The title of this post struck me as fitting both the journey of faith and the journey of grief when we have to be brave and travel far beyond everything we’ve known, trusting that we will somehow make it through.
A year after my wife died, my friend Steve insisted that I go with him to Gethsemani’s Trappist Monastery in Kentucky where Thomas Merton had been a monk. I didn’t want to go anywhere but I gave in because Merton’s writings had guided me through my teenage years. I felt stuck and thought that a change of scenery might help. More than a year had gone by and I still didn’t care about anything or anyone. I was just drifting on the dead calm of a silver ocean.
It was a silent retreat, so for a week I didn’t talk to anyone and walked slowly around the monastery grounds, and sat on benches trying to have deep thoughts. I reflected on the religious icons, and listened to monks sing Gregorian chant. I attended most of the seven worship services throughout the day, and twice pulled myself from sleep at 3 a.m. to make it to the first one. Throughout the day, I watched the silent monks go about their work, dressed in their black and white robes and leather sandals. Every afternoon, I walked on paths through the woods that Merton walked when he was the monastery’s forester and first hermit.

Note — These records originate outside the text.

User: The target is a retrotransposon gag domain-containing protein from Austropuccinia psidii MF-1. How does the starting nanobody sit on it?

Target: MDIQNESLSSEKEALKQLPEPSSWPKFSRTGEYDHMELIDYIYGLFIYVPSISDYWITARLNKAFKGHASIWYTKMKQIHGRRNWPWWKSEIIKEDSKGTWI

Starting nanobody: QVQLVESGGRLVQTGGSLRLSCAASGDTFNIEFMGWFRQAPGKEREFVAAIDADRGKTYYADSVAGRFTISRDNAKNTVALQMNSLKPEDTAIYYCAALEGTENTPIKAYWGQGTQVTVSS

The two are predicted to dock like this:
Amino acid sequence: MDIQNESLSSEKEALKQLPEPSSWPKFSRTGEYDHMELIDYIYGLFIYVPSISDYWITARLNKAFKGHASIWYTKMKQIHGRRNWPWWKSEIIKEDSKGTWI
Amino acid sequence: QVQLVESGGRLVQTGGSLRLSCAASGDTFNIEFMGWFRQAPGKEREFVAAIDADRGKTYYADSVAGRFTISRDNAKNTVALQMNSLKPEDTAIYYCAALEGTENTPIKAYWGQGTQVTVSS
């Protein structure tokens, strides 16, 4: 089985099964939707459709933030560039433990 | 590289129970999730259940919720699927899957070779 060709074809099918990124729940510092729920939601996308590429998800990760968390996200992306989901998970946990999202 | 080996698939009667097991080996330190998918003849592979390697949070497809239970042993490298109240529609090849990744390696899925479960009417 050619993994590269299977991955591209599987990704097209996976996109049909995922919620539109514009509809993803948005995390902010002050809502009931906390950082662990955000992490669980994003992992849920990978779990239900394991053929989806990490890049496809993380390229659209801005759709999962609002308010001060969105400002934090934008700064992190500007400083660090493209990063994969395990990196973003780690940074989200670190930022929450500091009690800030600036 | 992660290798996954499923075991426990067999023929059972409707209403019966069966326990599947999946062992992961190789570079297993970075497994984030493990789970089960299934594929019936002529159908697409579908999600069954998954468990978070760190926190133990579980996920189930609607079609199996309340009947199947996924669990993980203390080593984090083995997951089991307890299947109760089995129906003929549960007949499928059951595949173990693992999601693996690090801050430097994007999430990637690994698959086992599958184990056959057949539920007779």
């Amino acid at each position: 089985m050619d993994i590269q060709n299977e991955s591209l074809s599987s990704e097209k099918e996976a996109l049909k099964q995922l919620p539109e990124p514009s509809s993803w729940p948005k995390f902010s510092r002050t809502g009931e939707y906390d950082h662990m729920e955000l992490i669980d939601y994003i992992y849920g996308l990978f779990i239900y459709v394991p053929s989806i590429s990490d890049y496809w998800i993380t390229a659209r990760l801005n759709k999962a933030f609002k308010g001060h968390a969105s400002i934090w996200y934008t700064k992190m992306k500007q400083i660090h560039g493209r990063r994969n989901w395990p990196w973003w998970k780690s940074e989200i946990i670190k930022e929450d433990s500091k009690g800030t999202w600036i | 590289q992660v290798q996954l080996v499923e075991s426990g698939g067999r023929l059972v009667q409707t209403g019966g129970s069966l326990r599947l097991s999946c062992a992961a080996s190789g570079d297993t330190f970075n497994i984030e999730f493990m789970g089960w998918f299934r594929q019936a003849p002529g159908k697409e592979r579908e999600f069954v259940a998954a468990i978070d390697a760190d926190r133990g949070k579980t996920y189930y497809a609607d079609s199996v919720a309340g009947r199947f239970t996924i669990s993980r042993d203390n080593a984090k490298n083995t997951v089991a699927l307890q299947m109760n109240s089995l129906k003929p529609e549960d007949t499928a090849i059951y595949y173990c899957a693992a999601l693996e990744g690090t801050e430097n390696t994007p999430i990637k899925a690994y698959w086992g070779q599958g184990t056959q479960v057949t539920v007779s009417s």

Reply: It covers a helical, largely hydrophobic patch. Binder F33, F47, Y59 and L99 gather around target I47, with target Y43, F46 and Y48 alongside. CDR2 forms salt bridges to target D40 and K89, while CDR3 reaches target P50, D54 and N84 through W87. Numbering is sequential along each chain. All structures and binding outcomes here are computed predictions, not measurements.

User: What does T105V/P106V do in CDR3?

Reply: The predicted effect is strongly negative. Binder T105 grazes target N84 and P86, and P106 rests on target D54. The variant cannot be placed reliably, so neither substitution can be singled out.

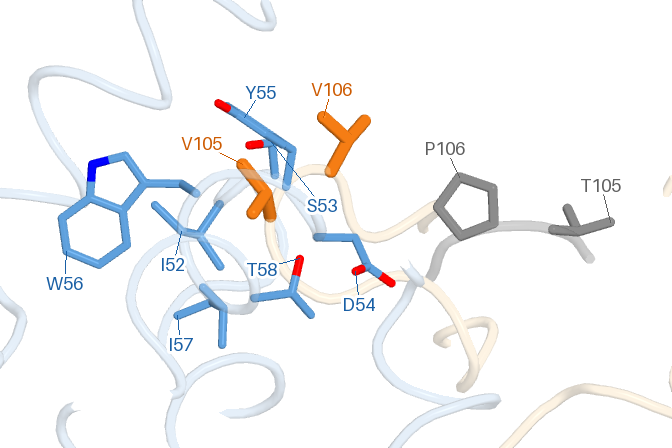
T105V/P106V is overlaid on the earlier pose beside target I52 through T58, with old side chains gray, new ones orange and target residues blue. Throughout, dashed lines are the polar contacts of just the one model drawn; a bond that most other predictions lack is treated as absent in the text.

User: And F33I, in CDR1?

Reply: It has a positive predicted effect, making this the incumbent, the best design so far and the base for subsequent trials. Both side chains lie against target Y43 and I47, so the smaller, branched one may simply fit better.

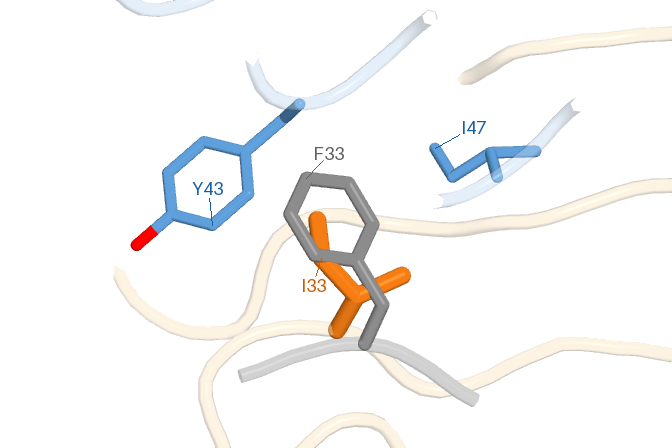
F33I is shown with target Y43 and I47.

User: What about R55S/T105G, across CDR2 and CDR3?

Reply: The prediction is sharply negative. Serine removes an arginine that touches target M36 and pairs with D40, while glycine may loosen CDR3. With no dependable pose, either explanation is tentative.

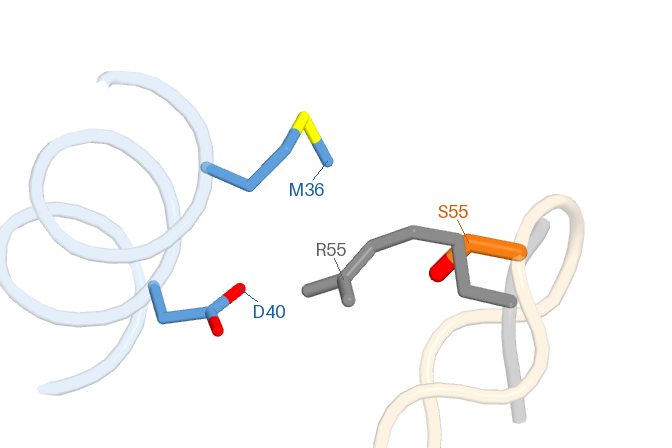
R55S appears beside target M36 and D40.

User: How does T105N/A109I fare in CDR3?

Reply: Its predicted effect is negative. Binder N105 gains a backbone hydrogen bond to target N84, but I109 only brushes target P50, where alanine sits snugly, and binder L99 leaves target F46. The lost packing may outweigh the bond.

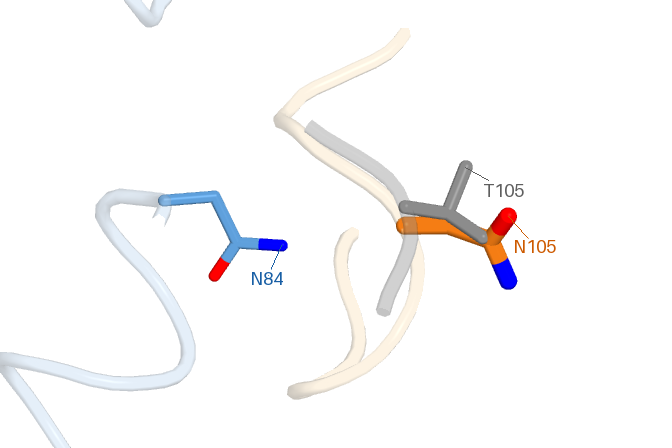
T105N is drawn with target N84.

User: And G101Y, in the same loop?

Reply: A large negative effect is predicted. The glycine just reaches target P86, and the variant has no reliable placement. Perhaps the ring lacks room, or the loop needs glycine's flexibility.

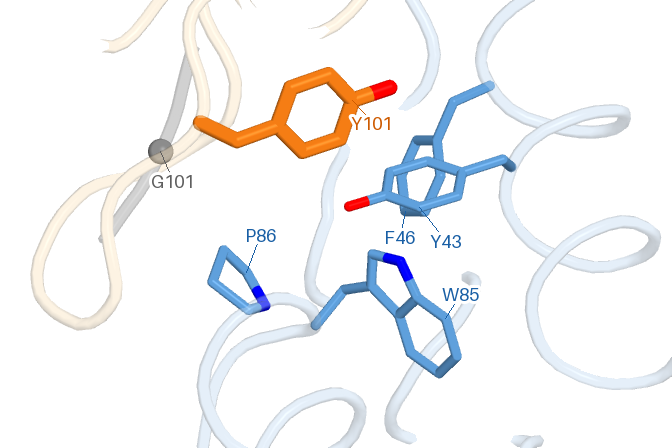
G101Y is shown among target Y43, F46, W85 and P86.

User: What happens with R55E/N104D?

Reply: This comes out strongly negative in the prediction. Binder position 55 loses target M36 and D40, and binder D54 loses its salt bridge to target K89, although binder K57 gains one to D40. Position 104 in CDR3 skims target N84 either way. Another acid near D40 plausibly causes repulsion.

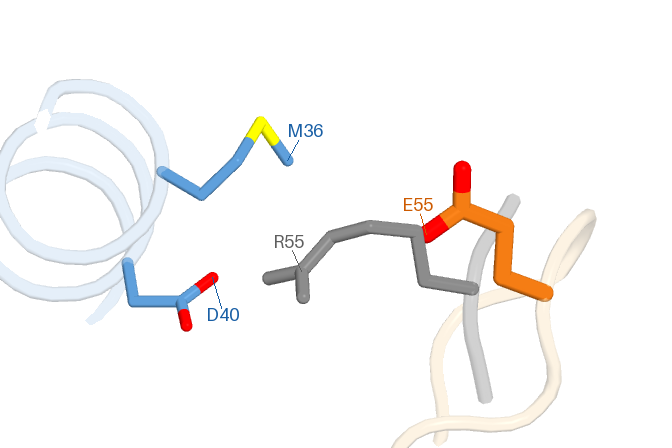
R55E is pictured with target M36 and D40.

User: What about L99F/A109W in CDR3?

If we can see the way ahead, then we’re not taking enough risks.
Although I wasn’t seeking Merton’s dark night of the soul, where he struggled to set aside his ego as he sought union with God, I was looking for help with my grief. Merton wrote about his intentions:
“My Lord God, I have no idea where I am going. I do not see the road ahead of me. I cannot know for certain where it will end. Nor do I really know myself, and the fact that I think I am following your will does not mean that I am actually doing so. But I believe that the desire to please you does in fact please you. And I hope I have that desire in all that I am doing.”
In Acedia and Me, Kathleen Norris wrote that she struggled with spiritual melancholy, the time when “we are haunted by betrayal and loneliness, and know the pain of the wee hours, when the dark of night matches the state of our souls.” She could not write and felt spiritually dry. Her husband was also struggling with a serious health matter at the time. What kept her going was reading The Psalms.
“Hope may seem a flimsy thing in the face of acedia’s cold assurance that nothing matters and that waiting is unmitigated hell…. Its very persistence in our hearts indicates that it is not a tonic for wishful thinkers but the ground on which realists stand. For thousands of years the psalmist and the prophets have been a source of strength for people facing plague, warfare, massacre, imprisonment, execution, and exile. This is the sort of hope that matters, for it can conquer not just acedia and despair, but death itself.”
I did not find any answers that week in the monastery, but I did sense that God was sitting with me in the ruins of my heart and helping me bear the weight of grief. You can read my full account of this week in “Tinkering with Grief in the Woods,” published by Literal Latte. (www.literal-latte.com/2012/09/tinkering-with-grief-in-the-woods/ )
At the heart of grief's Dark Night is love, even if we don’t understand how.
In the following months, as I faced all the ways that I had failed to do what I knew I should do, and failed to loved Evelyn as well as she deserved, I made peace with my reality.
Although I was grateful to be at Gethsemani, I realized that the place where I would work my way through grief was not in a place of denial, because I already did too much of that. It would be where I could affirm the beauty of creation and celebrate the gifts of each day.
I hiked alone on the wilderness trails of Yosemite and saw wonders that lifted me out of the doldrums, like when storm clouds moved lower and hid the tops of the mountains in mystery. I listened to the litany of the rain falling in the forest, and heard the meadows and rivers sing compline in the evening. Watching coyotes play in the meadows, and red-tailed hawks soar overhead, I felt the life force of creation and the renewal of hope. Perhaps most importantly, I came to understand how death was part of life.
No one yearns for the dark night experience of grief. No one wants a loved one to die, yet death takes us to a dark place where it feels like nothing is left and we have nowhere to go. In this silent place where we feel broken and empty, we realize how much we need the help of others. This is where community begins.
On Ash Wednesday, we do not forget what we’ve done or the people we’ve loved. But we set the past aside and begin again, hiking the wilderness trail before us, step by step.